Donnerstag, 21. Mai 2020

Hopkins-Uni: Mehr als 5 Millionen Corona-Infektionen weltweit

Seit Beginn der Corona-Pandemie haben sich US-Wissenschaftlern zufolge weltweit mehr als 5 Millionen Menschen nachweislich mit dem neuartigen Virus infiziert. Das ging am Donnerstag aus Daten der Universität Johns Hopkins in Baltimore hervor.

Knapp jede 3. Infektion wurde in den USA nachgewiesen.
Knapp jede 3. Infektion wurde in den USA nachgewiesen. - Foto: © shutterstock
Demnach starben bereits rund 328.000 Menschen nach einer Ansteckung mit dem Coronavirus. Knapp jede 3. Infektion wurde in den USA nachgewiesen.
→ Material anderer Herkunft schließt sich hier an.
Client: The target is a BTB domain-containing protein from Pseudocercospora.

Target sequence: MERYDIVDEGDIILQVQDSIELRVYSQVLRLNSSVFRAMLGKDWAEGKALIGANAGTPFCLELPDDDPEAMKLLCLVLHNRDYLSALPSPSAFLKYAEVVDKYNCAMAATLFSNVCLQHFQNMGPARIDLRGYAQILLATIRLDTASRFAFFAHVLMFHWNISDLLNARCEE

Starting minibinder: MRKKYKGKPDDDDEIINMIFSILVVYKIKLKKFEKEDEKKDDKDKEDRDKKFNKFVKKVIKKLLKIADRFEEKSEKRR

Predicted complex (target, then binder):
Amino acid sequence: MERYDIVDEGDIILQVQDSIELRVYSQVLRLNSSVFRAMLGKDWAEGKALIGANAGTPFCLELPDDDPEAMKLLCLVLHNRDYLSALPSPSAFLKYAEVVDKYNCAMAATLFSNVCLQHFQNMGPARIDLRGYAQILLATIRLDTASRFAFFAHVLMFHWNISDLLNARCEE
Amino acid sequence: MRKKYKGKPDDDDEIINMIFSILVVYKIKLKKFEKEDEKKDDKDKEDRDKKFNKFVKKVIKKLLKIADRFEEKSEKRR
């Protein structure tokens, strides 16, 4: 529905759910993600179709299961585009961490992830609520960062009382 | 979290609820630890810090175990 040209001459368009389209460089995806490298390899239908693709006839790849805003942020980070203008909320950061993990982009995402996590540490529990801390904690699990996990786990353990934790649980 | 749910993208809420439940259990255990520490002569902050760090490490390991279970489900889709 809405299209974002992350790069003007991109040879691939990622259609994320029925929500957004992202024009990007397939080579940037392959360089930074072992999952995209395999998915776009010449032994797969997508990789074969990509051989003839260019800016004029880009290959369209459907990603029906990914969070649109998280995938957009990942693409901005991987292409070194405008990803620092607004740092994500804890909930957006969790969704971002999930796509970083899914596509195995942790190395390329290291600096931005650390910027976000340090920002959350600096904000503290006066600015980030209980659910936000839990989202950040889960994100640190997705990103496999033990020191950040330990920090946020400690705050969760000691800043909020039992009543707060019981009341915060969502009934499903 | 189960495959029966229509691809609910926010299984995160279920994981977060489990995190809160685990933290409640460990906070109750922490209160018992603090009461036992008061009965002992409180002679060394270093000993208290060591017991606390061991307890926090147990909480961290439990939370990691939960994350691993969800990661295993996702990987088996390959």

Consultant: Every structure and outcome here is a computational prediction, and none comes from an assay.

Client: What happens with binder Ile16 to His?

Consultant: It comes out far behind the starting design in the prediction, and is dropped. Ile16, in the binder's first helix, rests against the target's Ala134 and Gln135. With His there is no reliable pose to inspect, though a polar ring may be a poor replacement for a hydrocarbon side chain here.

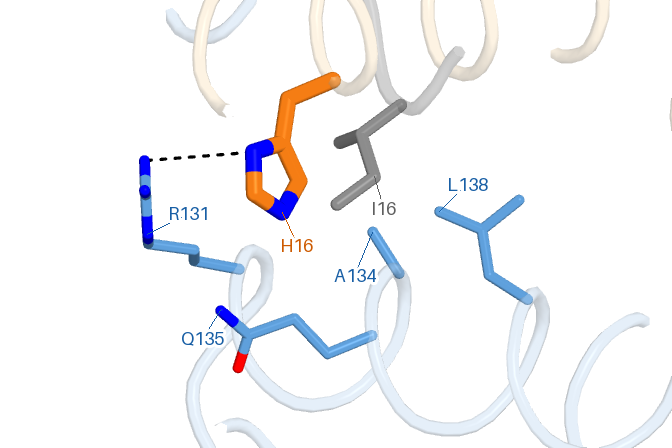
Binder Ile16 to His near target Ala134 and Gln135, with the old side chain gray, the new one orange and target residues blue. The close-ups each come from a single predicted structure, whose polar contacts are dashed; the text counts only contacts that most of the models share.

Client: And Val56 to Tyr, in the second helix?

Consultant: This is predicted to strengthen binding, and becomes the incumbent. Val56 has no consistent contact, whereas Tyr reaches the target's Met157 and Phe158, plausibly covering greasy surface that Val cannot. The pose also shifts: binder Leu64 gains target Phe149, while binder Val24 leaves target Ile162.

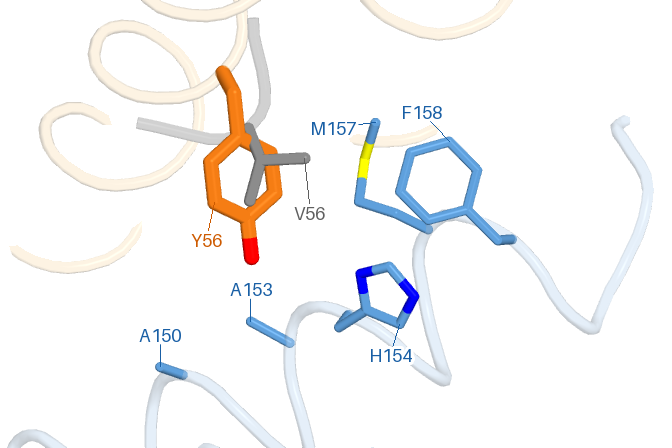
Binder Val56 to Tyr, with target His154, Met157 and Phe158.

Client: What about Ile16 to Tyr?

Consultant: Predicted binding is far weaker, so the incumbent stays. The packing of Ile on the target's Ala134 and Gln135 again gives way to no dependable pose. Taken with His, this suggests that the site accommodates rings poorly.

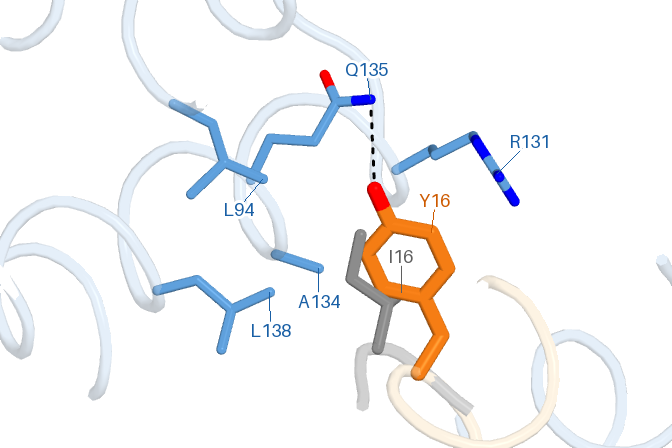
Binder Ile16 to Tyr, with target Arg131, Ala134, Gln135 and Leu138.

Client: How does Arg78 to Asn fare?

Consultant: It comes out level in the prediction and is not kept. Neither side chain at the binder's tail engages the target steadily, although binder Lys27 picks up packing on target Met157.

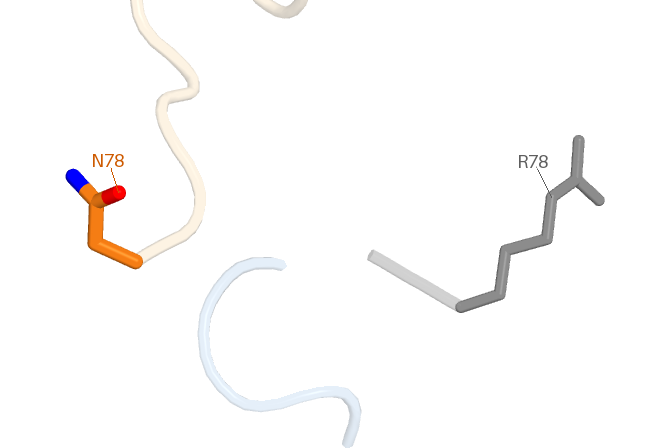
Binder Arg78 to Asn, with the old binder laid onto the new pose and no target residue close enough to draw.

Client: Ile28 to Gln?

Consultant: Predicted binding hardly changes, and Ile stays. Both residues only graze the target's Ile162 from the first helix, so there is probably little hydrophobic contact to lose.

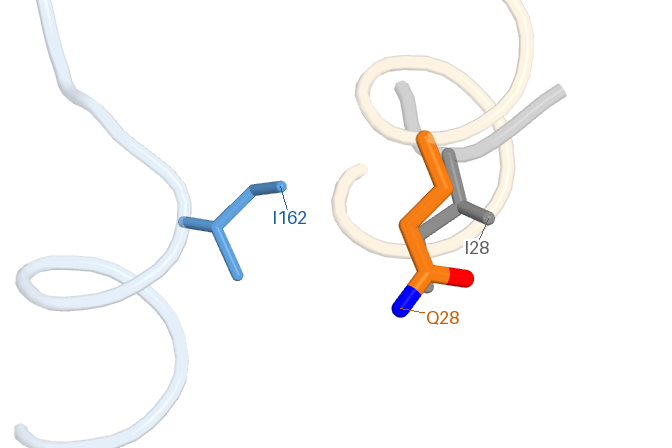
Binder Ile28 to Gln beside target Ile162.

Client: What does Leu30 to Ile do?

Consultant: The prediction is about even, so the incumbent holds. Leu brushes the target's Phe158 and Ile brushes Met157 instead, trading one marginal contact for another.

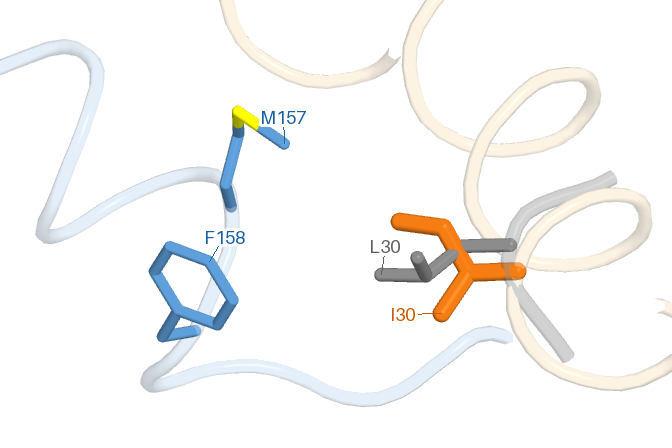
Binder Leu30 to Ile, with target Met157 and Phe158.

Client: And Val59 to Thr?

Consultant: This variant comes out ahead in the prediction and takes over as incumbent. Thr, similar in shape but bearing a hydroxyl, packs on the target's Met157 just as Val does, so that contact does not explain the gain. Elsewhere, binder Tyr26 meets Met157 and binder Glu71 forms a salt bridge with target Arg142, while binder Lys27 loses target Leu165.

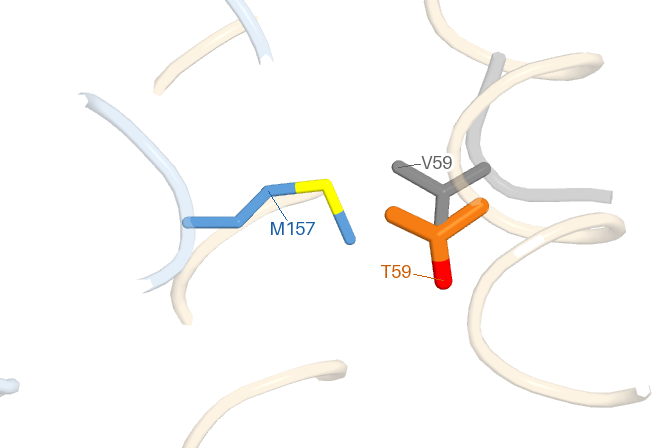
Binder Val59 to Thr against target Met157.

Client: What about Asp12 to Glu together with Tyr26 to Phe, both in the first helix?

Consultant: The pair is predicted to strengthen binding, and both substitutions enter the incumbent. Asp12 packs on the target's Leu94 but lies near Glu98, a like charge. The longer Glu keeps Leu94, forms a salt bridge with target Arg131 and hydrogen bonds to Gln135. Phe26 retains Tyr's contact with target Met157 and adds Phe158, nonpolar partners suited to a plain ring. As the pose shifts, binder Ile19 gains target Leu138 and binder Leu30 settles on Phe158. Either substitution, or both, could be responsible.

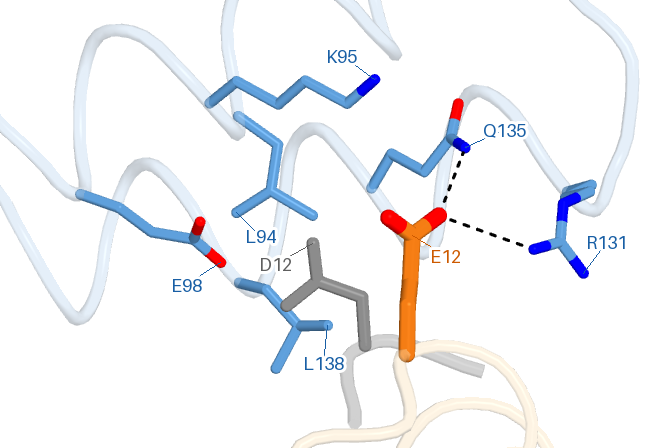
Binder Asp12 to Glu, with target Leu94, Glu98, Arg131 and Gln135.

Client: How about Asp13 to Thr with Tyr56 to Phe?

Die Webseite der Forscher wird regelmäßig mit eingehenden Daten aktualisiert und zeigt daher einen höheren Stand als die offiziellen Zahlen der Weltgesundheitsorganisation (WHO). In manchen Fällen wurden die Zahlen zuletzt aber auch wieder nach unten korrigiert. Experten gehen in jedem Fall von einer hohen Dunkelziffer aus.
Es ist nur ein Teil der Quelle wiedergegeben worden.